Хазин переглянулся с медведем.
— Возможно, это сувенир, — сказал Бородулин. — Всем известно, что подковы приносят счастье. Чем больше подкова, тем больше счастье…
Хазин сел на ближайший сундук, быстро сменил объектив, прицепил вспышку и начал фотографировать подкову.
— Чичагин любил лошадей, — сказал я.
Почему бы и нет?
— Большегрузов, — уточнил Хазин. — Другие его не выдерживали — Чичагин с самого детства отличался богатырскими размерами и ездил исключительно на… Этаких дестриэ. Это подкова с лошади Чичагина.
— Он таких на спор мог две дюжины подряд сломать, — сказал я.
— Он взваливал на плечи четырех крупных крепостных и переносил через реку, — добавил Хазин. — А на Масленицу один выходил против целой ватаги.

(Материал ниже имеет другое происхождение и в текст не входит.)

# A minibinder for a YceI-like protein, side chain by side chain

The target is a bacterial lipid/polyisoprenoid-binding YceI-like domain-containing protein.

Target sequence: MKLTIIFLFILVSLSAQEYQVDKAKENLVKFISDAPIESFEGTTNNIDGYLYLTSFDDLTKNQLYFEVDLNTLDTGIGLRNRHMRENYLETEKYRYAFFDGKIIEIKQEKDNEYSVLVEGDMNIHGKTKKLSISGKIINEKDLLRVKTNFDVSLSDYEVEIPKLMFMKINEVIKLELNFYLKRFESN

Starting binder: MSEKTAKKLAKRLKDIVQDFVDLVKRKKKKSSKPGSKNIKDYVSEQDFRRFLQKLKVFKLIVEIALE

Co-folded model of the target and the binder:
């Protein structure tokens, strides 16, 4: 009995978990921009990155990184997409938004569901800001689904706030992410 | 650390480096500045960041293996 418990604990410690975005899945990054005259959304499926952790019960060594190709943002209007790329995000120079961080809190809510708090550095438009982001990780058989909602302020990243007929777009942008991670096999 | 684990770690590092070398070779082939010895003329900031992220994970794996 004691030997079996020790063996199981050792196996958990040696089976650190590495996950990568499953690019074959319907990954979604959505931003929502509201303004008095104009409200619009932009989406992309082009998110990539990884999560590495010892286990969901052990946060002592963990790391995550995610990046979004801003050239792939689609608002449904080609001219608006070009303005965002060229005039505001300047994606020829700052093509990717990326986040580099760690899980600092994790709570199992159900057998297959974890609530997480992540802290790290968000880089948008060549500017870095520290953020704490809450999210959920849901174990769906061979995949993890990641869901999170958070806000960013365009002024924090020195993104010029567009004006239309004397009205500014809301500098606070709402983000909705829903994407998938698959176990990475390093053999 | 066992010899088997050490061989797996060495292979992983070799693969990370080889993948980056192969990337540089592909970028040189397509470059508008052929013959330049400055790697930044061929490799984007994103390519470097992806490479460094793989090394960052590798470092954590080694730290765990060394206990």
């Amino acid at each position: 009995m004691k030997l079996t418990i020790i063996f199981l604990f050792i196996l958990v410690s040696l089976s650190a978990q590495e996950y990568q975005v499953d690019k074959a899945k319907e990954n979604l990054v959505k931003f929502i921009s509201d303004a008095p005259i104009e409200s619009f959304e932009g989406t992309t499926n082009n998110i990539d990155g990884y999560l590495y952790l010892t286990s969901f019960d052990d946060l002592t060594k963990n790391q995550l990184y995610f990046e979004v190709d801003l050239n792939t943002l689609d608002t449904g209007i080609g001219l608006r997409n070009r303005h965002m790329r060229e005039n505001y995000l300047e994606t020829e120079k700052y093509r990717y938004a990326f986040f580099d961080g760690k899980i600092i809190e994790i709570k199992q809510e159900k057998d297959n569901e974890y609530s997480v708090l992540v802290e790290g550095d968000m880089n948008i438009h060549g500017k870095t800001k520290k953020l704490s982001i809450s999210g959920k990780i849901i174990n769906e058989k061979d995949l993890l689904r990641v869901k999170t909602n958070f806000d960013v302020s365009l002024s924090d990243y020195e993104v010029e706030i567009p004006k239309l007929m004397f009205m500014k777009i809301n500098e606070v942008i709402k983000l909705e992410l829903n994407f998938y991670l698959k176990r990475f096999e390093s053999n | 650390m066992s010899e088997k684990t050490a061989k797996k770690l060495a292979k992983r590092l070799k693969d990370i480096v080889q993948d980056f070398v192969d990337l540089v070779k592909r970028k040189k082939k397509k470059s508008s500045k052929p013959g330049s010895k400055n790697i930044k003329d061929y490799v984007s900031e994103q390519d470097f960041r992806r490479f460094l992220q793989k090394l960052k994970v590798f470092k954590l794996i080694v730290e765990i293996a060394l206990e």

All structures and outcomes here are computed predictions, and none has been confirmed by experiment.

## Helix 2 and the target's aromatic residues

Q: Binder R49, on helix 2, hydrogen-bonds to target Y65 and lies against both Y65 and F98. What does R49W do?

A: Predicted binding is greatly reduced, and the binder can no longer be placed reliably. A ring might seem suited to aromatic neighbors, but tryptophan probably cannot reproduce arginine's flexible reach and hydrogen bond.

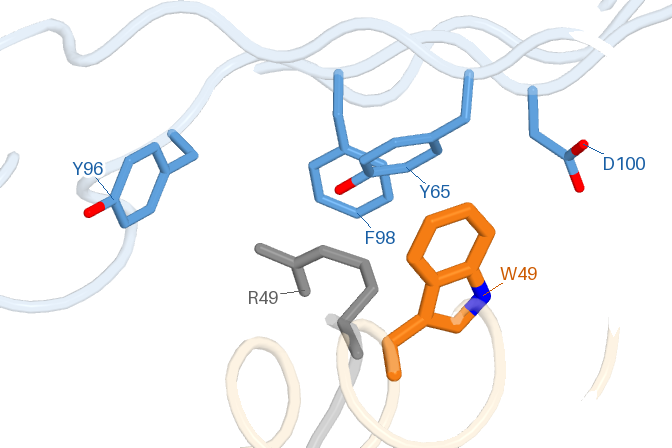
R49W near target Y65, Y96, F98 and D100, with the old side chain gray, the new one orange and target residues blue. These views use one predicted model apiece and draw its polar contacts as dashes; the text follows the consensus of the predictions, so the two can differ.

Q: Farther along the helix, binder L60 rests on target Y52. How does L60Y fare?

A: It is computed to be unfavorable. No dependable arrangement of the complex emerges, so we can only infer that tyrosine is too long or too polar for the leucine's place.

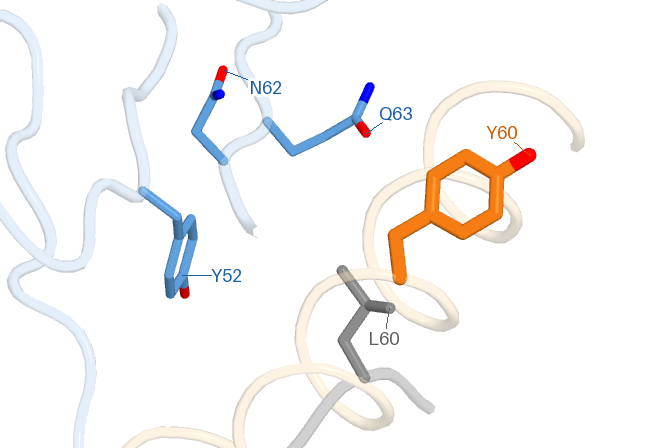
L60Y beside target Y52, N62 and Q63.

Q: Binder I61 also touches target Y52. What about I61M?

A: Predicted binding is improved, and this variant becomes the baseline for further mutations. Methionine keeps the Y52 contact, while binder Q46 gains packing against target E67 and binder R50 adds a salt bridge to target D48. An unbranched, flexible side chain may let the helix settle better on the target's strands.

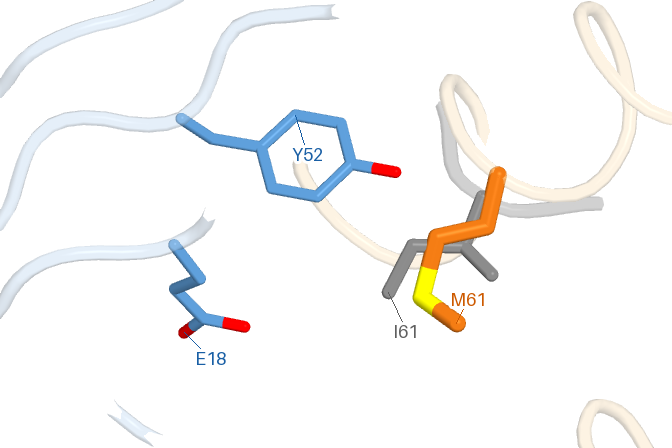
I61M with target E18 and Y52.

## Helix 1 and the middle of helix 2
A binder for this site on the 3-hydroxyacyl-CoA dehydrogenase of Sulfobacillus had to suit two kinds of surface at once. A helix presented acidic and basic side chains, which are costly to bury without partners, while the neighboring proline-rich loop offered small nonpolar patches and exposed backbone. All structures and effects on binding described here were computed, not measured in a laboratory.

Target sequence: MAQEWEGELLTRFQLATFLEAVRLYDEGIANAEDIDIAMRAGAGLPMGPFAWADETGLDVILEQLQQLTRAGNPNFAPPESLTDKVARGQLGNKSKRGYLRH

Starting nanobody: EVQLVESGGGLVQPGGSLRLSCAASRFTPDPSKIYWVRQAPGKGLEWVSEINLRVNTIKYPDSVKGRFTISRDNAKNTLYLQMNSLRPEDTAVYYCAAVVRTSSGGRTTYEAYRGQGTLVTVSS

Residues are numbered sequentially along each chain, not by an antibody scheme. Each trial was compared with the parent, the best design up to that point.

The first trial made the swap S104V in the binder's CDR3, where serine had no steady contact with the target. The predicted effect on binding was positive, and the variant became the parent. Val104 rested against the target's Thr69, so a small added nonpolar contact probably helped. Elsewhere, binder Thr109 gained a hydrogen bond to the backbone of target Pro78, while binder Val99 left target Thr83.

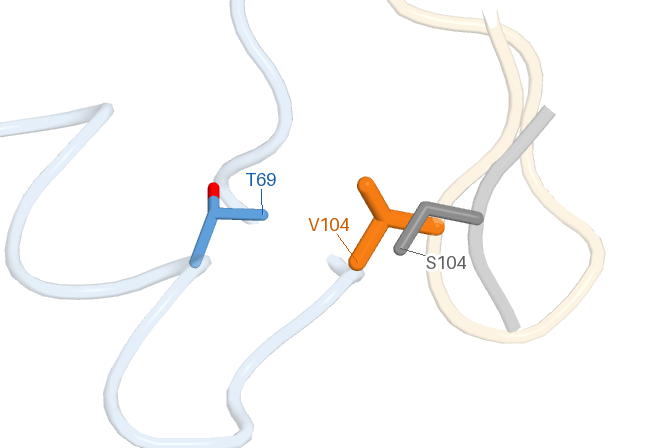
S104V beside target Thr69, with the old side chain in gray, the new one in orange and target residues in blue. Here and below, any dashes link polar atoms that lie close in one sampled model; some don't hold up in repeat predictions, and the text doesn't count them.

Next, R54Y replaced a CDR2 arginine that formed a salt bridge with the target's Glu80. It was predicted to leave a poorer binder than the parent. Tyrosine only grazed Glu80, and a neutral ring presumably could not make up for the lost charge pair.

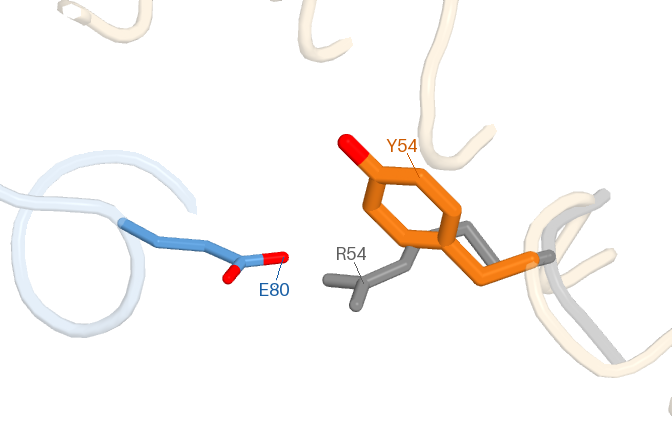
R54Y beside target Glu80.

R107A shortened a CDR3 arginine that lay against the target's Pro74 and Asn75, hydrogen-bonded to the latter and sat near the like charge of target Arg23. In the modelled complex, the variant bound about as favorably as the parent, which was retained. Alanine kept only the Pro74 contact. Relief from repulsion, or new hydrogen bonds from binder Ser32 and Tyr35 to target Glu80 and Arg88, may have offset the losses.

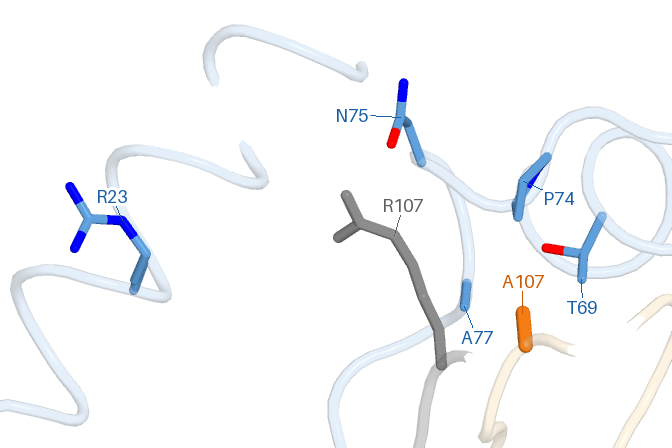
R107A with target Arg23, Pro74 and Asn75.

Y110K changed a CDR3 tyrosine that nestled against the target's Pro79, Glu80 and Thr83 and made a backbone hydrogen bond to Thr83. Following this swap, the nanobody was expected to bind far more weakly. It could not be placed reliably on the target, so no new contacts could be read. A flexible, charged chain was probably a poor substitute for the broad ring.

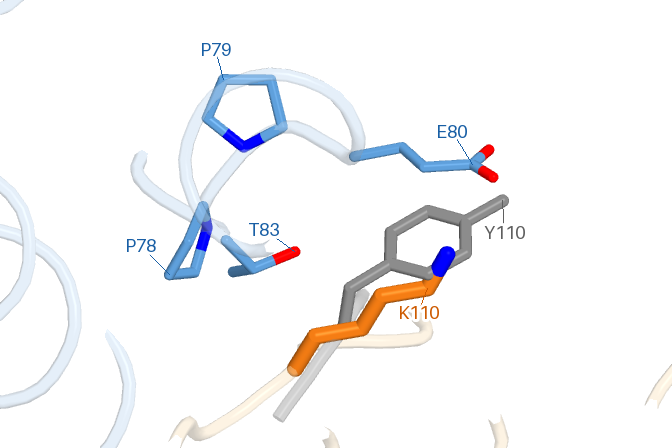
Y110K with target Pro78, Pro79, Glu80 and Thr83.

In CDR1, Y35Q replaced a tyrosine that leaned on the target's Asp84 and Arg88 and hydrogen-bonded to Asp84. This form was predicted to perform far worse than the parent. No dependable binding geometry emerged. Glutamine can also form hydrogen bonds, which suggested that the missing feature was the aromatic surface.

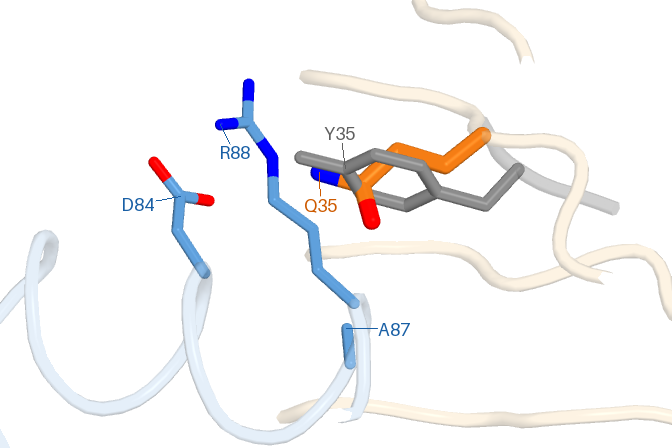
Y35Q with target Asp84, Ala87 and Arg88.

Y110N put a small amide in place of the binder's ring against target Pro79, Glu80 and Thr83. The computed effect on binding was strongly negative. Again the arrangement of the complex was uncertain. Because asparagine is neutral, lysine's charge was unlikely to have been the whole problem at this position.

— Местные называли его Чича-Молоток, — добавил я.
— Чича-Молоток? — Бородулин поглядел на нас с окончательным испугом.
— Или Чича-Лом, — сказал Хазин.
Бородулин растерянно посмотрел на подкову. Хазин сфотографировал ее еще раз, сделал несколько записей в блокнот.
— Но ведь достоверных сведений не сохранилось… — сказал Бородулин.